▶ What you are asked to do: In the data below, set down exactly the lines from the one containing "## Trial 9: VH K103→R" up to and including the one containing "## Trial 11: VH I57→L". Leave the pictures out.

▶ Given entries:
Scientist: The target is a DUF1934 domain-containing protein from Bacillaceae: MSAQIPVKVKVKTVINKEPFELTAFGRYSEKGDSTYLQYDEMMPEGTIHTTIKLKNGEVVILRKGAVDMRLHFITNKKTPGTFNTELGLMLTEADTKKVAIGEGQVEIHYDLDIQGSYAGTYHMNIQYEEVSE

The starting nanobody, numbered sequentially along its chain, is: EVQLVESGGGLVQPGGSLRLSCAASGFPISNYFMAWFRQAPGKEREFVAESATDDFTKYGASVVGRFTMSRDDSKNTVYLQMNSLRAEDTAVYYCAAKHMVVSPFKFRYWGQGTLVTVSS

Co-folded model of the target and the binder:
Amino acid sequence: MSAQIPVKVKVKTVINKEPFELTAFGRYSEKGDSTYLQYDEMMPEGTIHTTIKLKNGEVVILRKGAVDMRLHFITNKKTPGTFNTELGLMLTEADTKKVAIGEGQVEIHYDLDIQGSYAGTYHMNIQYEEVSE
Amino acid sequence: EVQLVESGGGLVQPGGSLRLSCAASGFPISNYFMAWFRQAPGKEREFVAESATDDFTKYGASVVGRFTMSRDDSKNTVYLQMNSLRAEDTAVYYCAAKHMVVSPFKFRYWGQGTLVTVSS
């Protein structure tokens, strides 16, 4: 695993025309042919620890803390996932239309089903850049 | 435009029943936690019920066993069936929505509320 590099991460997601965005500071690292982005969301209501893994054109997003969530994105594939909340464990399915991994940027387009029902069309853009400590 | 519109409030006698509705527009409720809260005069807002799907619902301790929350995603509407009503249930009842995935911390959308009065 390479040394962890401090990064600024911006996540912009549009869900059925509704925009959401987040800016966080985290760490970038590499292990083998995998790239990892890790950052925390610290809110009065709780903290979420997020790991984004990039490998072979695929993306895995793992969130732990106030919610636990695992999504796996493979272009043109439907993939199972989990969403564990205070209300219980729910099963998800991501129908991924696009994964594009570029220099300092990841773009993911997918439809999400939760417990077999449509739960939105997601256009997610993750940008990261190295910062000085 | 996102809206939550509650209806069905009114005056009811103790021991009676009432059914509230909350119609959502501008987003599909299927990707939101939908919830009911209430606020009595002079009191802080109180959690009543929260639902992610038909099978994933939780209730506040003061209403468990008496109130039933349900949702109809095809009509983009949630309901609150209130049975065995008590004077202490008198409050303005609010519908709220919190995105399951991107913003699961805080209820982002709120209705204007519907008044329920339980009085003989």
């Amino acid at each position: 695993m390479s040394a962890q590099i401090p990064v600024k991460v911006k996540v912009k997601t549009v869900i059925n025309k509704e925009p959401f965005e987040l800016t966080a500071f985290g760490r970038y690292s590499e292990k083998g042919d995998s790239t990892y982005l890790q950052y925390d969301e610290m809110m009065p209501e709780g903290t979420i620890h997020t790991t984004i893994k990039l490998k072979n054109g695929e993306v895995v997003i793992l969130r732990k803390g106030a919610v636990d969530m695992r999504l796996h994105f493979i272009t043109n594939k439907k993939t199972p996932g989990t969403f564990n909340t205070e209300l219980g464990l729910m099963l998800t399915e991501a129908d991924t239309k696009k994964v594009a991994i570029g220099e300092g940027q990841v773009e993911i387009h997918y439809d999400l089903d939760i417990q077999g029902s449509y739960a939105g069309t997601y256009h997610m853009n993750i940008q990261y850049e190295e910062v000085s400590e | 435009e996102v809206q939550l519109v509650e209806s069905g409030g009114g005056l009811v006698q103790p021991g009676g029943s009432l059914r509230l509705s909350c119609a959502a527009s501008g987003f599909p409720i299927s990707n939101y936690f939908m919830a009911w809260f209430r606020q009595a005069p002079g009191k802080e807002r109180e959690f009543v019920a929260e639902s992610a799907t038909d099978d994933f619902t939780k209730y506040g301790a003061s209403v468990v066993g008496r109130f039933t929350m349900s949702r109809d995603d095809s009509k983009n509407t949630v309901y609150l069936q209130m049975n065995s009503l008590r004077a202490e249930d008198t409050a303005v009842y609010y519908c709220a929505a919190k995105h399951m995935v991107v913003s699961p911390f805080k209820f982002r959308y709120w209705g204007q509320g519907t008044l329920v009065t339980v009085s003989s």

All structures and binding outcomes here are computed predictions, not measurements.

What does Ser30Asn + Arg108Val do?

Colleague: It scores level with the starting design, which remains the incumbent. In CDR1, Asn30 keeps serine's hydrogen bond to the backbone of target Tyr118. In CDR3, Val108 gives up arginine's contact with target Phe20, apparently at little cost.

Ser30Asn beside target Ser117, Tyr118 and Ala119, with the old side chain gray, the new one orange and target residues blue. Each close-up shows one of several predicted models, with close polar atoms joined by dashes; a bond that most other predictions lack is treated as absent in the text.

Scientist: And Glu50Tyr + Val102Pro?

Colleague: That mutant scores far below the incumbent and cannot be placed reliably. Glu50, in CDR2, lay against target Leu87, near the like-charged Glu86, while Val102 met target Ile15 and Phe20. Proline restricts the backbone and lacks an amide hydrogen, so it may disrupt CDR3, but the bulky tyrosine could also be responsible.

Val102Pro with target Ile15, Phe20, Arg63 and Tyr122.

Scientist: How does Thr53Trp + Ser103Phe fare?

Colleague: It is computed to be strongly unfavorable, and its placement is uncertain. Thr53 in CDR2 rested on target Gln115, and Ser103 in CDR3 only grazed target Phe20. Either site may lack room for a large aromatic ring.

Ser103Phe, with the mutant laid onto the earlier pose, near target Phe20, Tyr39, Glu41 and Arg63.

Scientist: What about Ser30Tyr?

--

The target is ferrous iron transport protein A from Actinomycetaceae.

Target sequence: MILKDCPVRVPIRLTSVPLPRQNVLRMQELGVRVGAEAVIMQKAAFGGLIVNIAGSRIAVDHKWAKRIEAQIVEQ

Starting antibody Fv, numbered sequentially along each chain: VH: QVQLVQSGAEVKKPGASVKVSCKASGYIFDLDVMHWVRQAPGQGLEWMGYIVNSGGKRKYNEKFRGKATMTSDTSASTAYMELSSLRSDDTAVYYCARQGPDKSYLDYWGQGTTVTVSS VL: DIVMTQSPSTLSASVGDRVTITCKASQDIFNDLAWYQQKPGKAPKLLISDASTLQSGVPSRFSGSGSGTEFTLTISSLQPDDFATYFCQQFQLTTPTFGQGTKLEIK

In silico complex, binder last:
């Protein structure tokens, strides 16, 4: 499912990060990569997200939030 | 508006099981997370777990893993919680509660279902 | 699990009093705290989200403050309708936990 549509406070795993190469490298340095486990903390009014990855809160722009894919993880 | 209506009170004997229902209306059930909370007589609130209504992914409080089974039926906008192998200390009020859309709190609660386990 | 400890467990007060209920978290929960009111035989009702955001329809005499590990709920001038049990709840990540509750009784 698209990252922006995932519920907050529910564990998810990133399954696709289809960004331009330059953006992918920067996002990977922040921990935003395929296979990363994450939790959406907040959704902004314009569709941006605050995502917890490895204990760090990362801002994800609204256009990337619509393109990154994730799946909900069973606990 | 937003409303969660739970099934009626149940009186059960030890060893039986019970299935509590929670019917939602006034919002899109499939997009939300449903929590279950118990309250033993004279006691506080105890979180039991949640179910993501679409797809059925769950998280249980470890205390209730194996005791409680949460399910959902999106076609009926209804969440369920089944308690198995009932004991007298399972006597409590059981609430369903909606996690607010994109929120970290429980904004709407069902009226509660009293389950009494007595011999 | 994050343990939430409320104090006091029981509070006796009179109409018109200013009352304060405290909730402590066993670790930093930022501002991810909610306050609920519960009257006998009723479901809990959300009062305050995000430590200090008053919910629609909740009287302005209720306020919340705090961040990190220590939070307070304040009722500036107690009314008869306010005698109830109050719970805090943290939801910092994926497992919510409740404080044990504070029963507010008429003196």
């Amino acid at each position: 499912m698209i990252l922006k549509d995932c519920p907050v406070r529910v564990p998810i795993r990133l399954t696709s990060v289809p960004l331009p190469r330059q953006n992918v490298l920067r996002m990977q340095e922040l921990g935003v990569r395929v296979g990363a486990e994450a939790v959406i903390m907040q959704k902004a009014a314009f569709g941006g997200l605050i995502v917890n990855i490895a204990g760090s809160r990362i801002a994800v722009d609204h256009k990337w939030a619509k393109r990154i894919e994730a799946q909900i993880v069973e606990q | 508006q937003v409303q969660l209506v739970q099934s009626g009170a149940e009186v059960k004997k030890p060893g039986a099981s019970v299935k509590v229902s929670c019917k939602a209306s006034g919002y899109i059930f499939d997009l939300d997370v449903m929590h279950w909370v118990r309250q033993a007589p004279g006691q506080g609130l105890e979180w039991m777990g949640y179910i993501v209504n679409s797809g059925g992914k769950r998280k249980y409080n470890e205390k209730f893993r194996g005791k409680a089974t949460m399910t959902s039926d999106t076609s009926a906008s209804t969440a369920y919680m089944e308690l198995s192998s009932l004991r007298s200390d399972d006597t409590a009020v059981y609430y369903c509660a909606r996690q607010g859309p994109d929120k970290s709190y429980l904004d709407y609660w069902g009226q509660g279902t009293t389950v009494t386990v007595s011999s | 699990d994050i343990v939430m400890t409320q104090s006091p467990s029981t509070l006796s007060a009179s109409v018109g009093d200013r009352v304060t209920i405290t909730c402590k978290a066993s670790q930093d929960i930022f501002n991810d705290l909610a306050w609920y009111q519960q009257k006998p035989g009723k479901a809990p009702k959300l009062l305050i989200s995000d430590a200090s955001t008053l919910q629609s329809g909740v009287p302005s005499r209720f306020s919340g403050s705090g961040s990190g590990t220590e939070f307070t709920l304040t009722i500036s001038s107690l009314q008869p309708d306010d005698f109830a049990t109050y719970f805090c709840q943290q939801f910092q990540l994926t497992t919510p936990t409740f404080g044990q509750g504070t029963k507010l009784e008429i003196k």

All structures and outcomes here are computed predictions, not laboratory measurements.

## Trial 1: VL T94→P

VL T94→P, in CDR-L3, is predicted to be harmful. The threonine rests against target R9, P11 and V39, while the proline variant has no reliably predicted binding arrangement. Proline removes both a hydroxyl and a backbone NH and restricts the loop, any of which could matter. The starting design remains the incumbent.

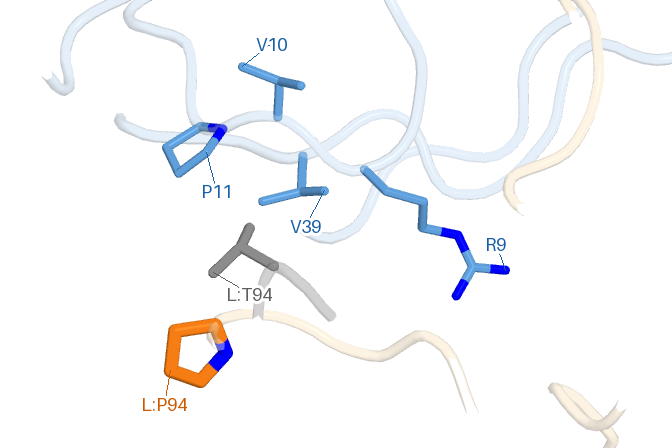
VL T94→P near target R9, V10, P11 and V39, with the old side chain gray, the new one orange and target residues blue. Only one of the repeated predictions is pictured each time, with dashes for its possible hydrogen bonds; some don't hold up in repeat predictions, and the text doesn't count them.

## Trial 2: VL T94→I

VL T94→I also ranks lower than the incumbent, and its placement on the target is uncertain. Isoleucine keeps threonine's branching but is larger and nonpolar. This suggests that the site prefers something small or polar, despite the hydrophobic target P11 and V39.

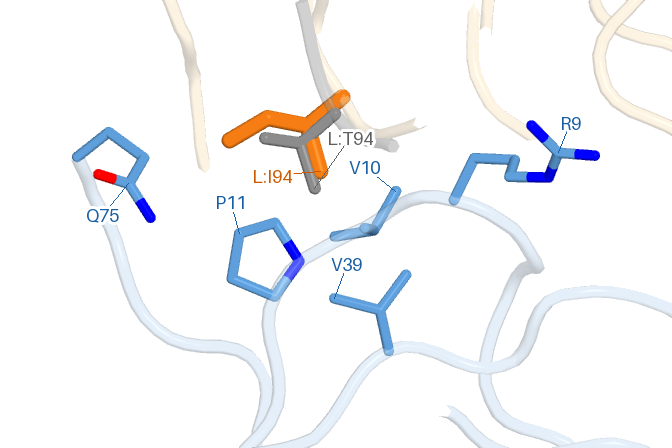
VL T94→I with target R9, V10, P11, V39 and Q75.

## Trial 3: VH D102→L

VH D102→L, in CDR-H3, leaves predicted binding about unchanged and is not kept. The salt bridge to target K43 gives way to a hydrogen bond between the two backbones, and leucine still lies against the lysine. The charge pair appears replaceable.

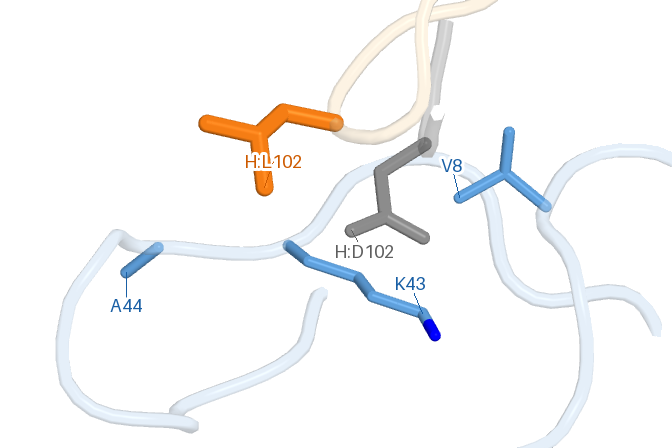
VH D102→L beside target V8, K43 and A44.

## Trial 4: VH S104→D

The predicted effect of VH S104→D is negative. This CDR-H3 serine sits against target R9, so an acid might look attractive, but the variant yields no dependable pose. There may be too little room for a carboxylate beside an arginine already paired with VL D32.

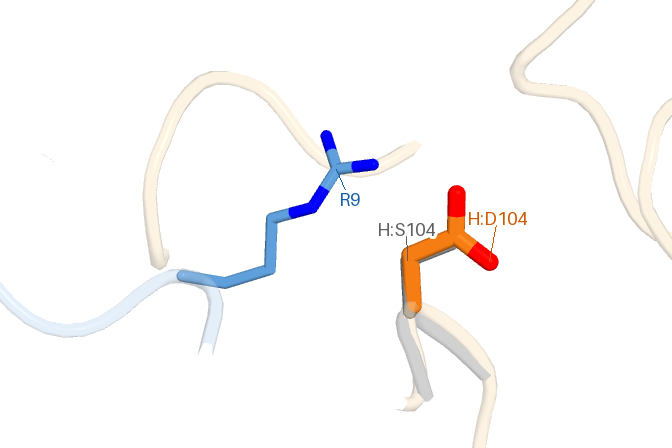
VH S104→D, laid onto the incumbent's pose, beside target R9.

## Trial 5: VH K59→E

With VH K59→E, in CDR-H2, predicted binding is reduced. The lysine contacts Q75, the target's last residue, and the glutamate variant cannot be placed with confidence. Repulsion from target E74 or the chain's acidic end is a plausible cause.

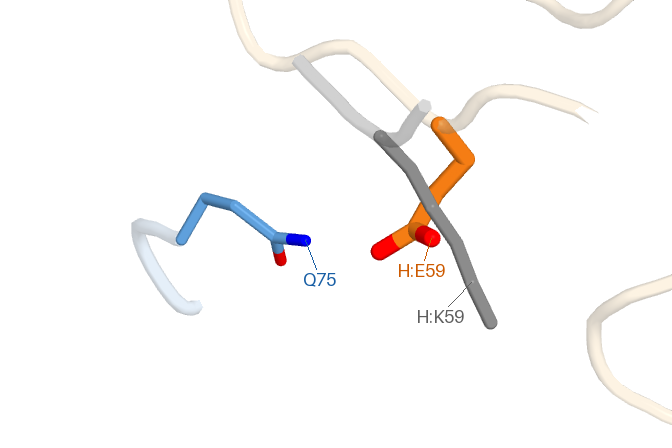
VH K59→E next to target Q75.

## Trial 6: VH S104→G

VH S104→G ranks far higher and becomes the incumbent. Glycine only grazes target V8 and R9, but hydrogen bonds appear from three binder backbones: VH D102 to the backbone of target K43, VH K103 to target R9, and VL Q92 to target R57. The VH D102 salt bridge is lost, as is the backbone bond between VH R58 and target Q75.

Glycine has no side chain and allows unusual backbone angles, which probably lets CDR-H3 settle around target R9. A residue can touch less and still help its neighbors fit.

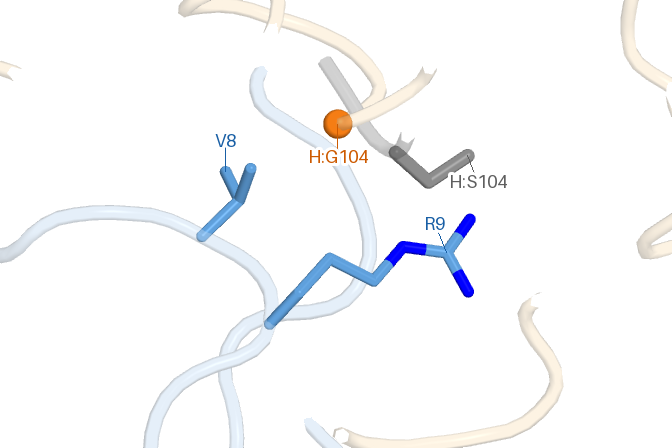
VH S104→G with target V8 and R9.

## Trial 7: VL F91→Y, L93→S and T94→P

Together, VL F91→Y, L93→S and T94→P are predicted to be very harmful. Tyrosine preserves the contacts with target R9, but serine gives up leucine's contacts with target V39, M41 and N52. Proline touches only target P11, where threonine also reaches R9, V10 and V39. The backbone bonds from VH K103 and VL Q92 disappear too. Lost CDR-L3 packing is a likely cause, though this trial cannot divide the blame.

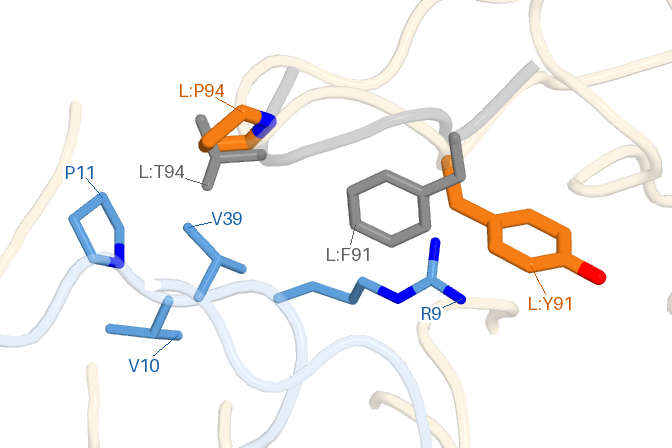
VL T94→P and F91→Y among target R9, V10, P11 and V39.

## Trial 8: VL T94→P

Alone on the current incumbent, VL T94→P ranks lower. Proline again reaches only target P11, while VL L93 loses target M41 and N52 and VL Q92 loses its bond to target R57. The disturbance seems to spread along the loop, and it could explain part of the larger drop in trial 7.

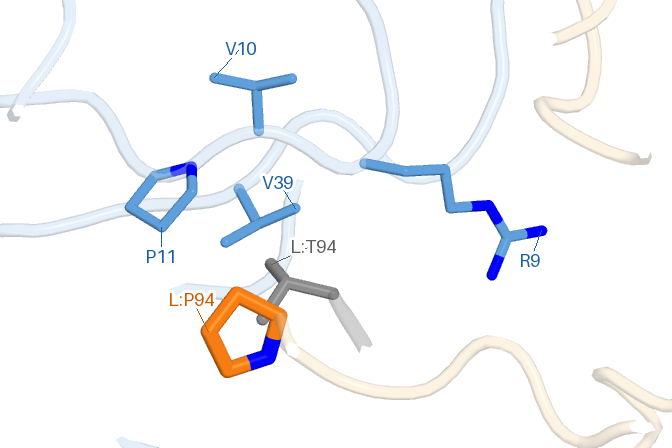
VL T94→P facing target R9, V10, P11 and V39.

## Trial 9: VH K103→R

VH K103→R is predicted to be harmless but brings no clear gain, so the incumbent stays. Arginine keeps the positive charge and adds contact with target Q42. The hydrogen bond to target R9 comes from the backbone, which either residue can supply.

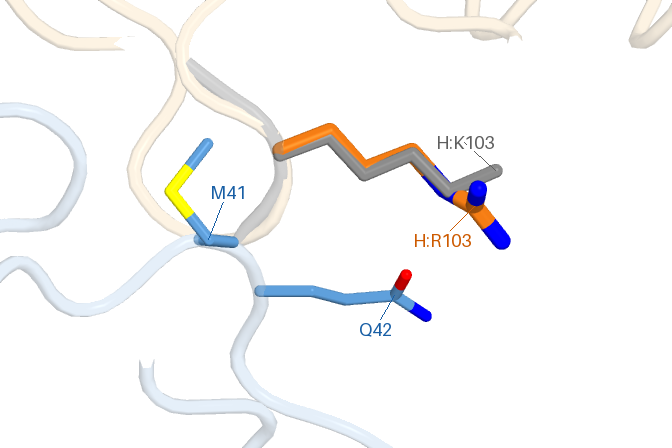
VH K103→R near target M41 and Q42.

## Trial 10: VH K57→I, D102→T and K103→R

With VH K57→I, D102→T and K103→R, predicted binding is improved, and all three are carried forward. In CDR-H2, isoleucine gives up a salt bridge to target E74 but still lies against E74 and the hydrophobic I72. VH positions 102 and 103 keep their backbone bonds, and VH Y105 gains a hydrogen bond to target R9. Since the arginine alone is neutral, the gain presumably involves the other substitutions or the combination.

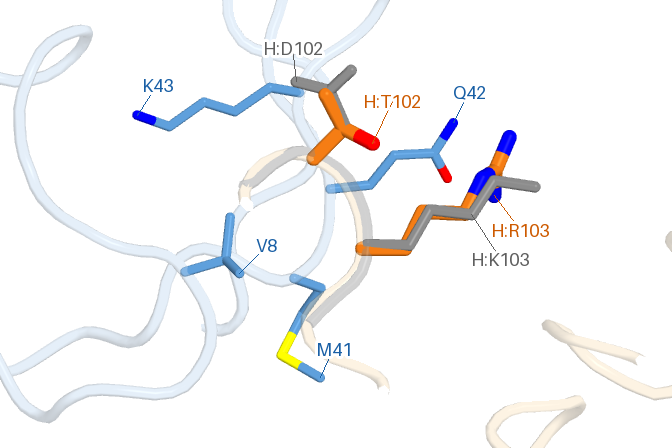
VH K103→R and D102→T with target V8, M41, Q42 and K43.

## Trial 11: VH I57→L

▶ Answer area:
## Trial 9: VH K103→R

VH K103→R is predicted to be harmless but brings no clear gain, so the incumbent stays. Arginine keeps the positive charge and adds contact with target Q42. The hydrogen bond to target R9 comes from the backbone, which either residue can supply.

VH K103→R near target M41 and Q42.

## Trial 10: VH K57→I, D102→T and K103→R

With VH K57→I, D102→T and K103→R, predicted binding is improved, and all three are carried forward. In CDR-H2, isoleucine gives up a salt bridge to target E74 but still lies against E74 and the hydrophobic I72. VH positions 102 and 103 keep their backbone bonds, and VH Y105 gains a hydrogen bond to target R9. Since the arginine alone is neutral, the gain presumably involves the other substitutions or the combination.

VH K103→R and D102→T with target V8, M41, Q42 and K43.

## Trial 11: VH I57→L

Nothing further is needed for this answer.